[[ AVAILABLE DATA, beginning ]]

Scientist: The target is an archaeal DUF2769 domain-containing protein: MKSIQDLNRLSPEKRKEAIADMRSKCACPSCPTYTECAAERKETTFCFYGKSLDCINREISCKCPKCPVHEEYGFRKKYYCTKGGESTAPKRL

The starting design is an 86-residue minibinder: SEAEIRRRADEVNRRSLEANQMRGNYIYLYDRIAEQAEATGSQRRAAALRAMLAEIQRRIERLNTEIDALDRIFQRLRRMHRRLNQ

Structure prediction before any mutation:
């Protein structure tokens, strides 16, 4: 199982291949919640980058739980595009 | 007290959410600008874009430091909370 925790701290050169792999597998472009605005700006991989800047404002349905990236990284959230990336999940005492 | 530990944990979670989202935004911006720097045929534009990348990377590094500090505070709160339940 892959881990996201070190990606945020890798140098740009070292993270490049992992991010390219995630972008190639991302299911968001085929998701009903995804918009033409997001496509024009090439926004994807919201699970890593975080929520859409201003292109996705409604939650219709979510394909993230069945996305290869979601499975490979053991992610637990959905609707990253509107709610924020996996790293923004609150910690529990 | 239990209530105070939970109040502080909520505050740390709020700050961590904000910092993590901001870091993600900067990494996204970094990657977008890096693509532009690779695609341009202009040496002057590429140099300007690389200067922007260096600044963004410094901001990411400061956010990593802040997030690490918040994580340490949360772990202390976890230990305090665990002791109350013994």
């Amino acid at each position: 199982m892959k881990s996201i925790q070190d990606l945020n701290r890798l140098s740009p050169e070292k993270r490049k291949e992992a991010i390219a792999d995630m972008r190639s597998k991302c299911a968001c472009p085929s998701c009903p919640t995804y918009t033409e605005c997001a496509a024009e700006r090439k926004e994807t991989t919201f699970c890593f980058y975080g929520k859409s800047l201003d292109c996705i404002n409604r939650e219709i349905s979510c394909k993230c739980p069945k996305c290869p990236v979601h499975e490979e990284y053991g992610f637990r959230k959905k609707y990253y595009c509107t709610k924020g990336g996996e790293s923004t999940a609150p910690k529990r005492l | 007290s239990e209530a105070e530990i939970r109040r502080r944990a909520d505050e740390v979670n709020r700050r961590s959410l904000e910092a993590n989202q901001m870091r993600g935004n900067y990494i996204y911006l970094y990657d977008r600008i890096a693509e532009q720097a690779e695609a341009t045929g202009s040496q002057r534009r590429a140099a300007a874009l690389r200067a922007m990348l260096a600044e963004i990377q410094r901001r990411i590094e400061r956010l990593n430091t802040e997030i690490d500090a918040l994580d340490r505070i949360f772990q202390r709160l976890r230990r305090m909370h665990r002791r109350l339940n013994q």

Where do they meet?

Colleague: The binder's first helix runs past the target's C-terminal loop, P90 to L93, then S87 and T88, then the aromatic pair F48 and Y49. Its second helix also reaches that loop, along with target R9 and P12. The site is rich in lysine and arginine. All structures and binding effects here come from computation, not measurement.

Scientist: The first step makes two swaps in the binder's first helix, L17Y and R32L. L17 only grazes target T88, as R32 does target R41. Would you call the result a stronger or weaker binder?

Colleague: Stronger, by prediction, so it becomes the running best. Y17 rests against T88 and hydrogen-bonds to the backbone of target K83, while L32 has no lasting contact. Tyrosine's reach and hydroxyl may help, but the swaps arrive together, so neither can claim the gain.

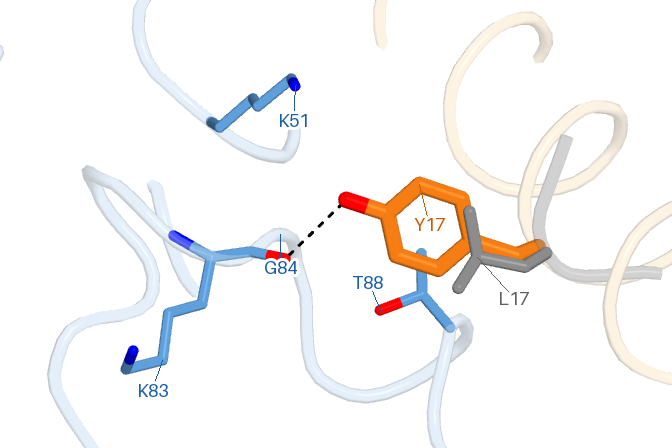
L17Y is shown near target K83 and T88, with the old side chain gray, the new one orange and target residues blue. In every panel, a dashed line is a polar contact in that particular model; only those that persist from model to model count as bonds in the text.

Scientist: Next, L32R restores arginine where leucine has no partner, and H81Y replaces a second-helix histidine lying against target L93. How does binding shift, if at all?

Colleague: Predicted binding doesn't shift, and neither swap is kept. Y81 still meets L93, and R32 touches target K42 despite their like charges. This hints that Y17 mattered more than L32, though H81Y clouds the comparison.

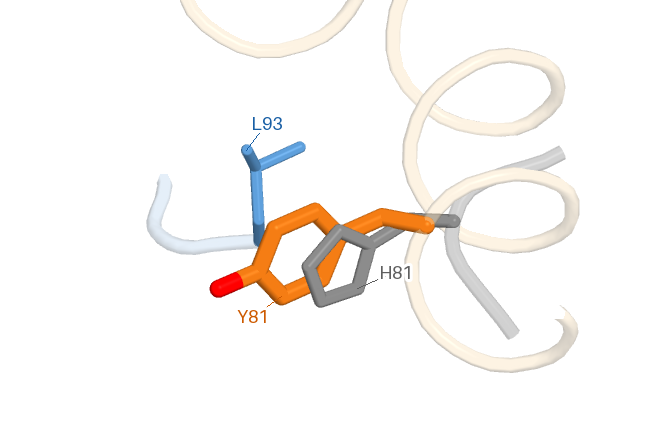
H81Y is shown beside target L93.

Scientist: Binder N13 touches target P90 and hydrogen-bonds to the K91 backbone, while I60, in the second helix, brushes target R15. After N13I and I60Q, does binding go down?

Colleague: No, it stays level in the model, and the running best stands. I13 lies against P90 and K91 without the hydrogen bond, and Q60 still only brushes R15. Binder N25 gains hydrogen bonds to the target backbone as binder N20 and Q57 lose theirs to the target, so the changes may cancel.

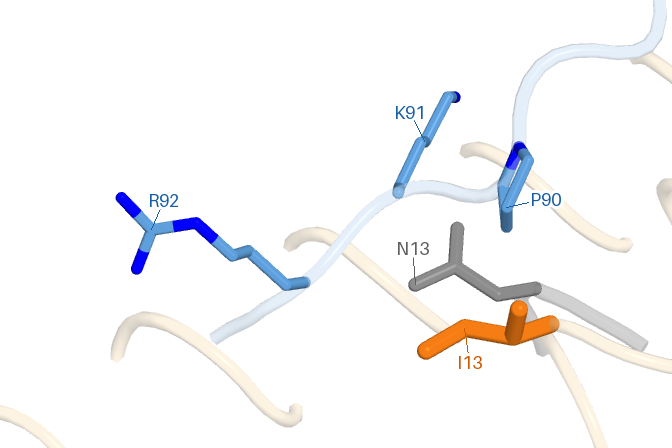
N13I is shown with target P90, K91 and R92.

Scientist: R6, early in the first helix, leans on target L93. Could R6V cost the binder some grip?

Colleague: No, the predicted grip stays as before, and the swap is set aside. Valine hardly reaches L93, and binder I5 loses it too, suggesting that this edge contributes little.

[[ AVAILABLE DATA, end ]]

*DESCRIPTION OF THE TASK*: From the records above, give again only the part that opens with the line containing "Scientist: Binder N13" and closes with the line containing "N13I is shown with target P90, K91 and R92.". Keep both ends but drop the pictures.

*EXERCISE RESPONSE*:
Scientist: Binder N13 touches target P90 and hydrogen-bonds to the K91 backbone, while I60, in the second helix, brushes target R15. After N13I and I60Q, does binding go down?

Colleague: No, it stays level in the model, and the running best stands. I13 lies against P90 and K91 without the hydrogen bond, and Q60 still only brushes R15. Binder N25 gains hydrogen bonds to the target backbone as binder N20 and Q57 lose theirs to the target, so the changes may cancel.

N13I is shown with target P90, K91 and R92.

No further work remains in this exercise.